Supplied data START
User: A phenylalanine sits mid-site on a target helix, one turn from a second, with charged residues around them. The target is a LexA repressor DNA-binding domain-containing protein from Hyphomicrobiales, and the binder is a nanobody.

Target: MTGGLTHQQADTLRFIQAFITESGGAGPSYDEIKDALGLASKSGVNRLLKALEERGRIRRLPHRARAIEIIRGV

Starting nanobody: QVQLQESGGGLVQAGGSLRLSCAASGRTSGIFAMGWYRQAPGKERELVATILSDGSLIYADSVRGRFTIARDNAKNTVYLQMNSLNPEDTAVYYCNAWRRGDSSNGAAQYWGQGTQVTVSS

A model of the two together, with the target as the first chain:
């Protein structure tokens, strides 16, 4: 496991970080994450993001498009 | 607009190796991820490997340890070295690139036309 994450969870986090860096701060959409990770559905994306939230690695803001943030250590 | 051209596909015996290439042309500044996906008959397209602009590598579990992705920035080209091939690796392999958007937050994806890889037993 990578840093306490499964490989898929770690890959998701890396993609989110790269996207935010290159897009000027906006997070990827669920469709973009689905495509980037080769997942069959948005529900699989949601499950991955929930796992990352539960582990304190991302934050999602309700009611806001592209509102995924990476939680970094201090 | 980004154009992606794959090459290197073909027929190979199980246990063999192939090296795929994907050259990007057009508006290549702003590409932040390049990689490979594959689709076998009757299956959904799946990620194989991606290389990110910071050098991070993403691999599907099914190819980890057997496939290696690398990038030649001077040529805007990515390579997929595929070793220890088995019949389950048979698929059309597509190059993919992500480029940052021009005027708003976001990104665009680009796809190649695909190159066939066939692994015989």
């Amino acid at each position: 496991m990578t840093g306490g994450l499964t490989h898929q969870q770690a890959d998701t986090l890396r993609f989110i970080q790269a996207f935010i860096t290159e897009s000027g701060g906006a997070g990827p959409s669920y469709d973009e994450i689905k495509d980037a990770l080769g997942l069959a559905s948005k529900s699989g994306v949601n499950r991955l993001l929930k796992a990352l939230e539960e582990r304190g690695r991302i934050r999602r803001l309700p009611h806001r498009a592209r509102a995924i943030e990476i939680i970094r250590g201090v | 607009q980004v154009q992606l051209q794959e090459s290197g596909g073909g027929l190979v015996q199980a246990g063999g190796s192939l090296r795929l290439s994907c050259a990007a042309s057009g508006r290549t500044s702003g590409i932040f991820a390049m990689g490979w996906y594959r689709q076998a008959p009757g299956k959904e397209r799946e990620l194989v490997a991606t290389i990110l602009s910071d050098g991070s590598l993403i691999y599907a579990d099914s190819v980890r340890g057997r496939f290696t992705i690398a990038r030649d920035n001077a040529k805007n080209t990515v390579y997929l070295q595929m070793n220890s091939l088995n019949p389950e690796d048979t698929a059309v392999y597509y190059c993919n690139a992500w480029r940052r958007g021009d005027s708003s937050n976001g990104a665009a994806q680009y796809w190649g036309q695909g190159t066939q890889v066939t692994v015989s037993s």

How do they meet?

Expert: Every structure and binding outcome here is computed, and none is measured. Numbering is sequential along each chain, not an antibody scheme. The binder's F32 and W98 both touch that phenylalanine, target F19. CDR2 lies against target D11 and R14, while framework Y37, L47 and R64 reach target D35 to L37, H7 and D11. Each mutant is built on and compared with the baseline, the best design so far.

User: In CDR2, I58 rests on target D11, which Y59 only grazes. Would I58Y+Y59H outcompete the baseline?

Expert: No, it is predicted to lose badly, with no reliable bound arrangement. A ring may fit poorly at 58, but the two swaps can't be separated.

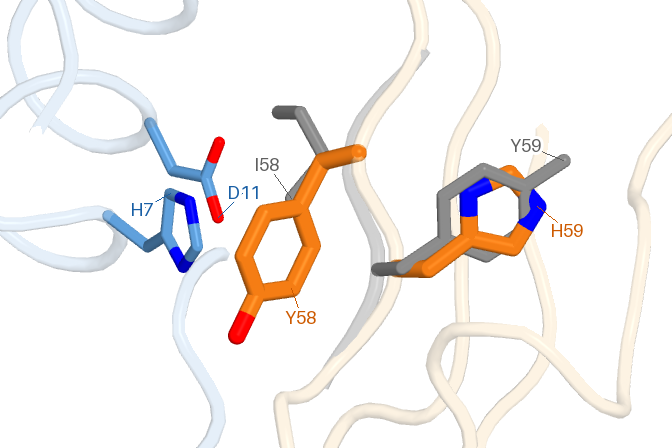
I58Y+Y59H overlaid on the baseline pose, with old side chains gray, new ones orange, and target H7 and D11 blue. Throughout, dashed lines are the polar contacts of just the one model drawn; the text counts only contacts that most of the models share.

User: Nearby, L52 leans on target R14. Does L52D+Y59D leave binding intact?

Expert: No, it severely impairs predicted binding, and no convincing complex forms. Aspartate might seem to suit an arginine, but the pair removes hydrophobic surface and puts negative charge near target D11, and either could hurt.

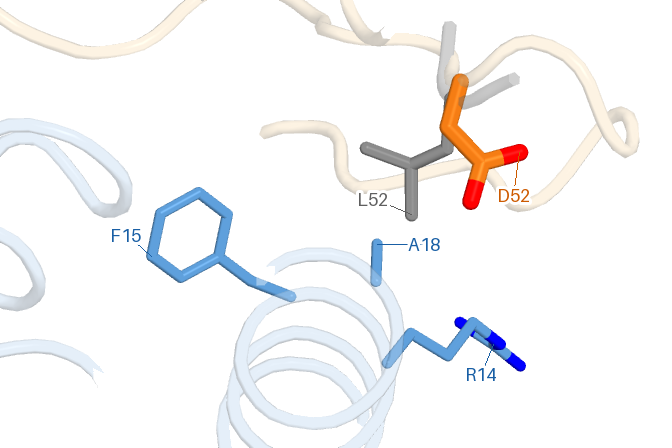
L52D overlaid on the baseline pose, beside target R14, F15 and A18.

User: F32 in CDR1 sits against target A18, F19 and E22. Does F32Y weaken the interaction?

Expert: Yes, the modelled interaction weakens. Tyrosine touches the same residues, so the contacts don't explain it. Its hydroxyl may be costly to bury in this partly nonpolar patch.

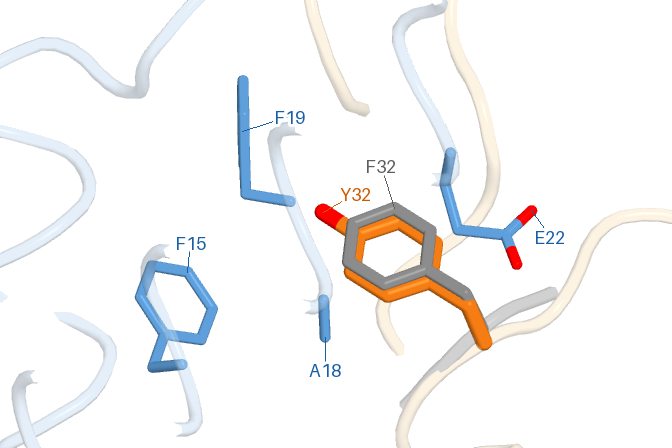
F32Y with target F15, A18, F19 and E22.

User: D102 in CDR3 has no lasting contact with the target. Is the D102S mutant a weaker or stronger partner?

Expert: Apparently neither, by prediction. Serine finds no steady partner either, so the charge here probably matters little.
Supplied data END
** Your goal **
The required output is the line containing "L52D overlaid on" plus every line after it to the end of the data, copied exactly and with no pictures.

** Exercise output **
L52D overlaid on the baseline pose, beside target R14, F15 and A18.

User: F32 in CDR1 sits against target A18, F19 and E22. Does F32Y weaken the interaction?

Expert: Yes, the modelled interaction weakens. Tyrosine touches the same residues, so the contacts don't explain it. Its hydroxyl may be costly to bury in this partly nonpolar patch.

F32Y with target F15, A18, F19 and E22.

User: D102 in CDR3 has no lasting contact with the target. Is the D102S mutant a weaker or stronger partner?

Expert: Apparently neither, by prediction. Serine finds no steady partner either, so the charge here probably matters little.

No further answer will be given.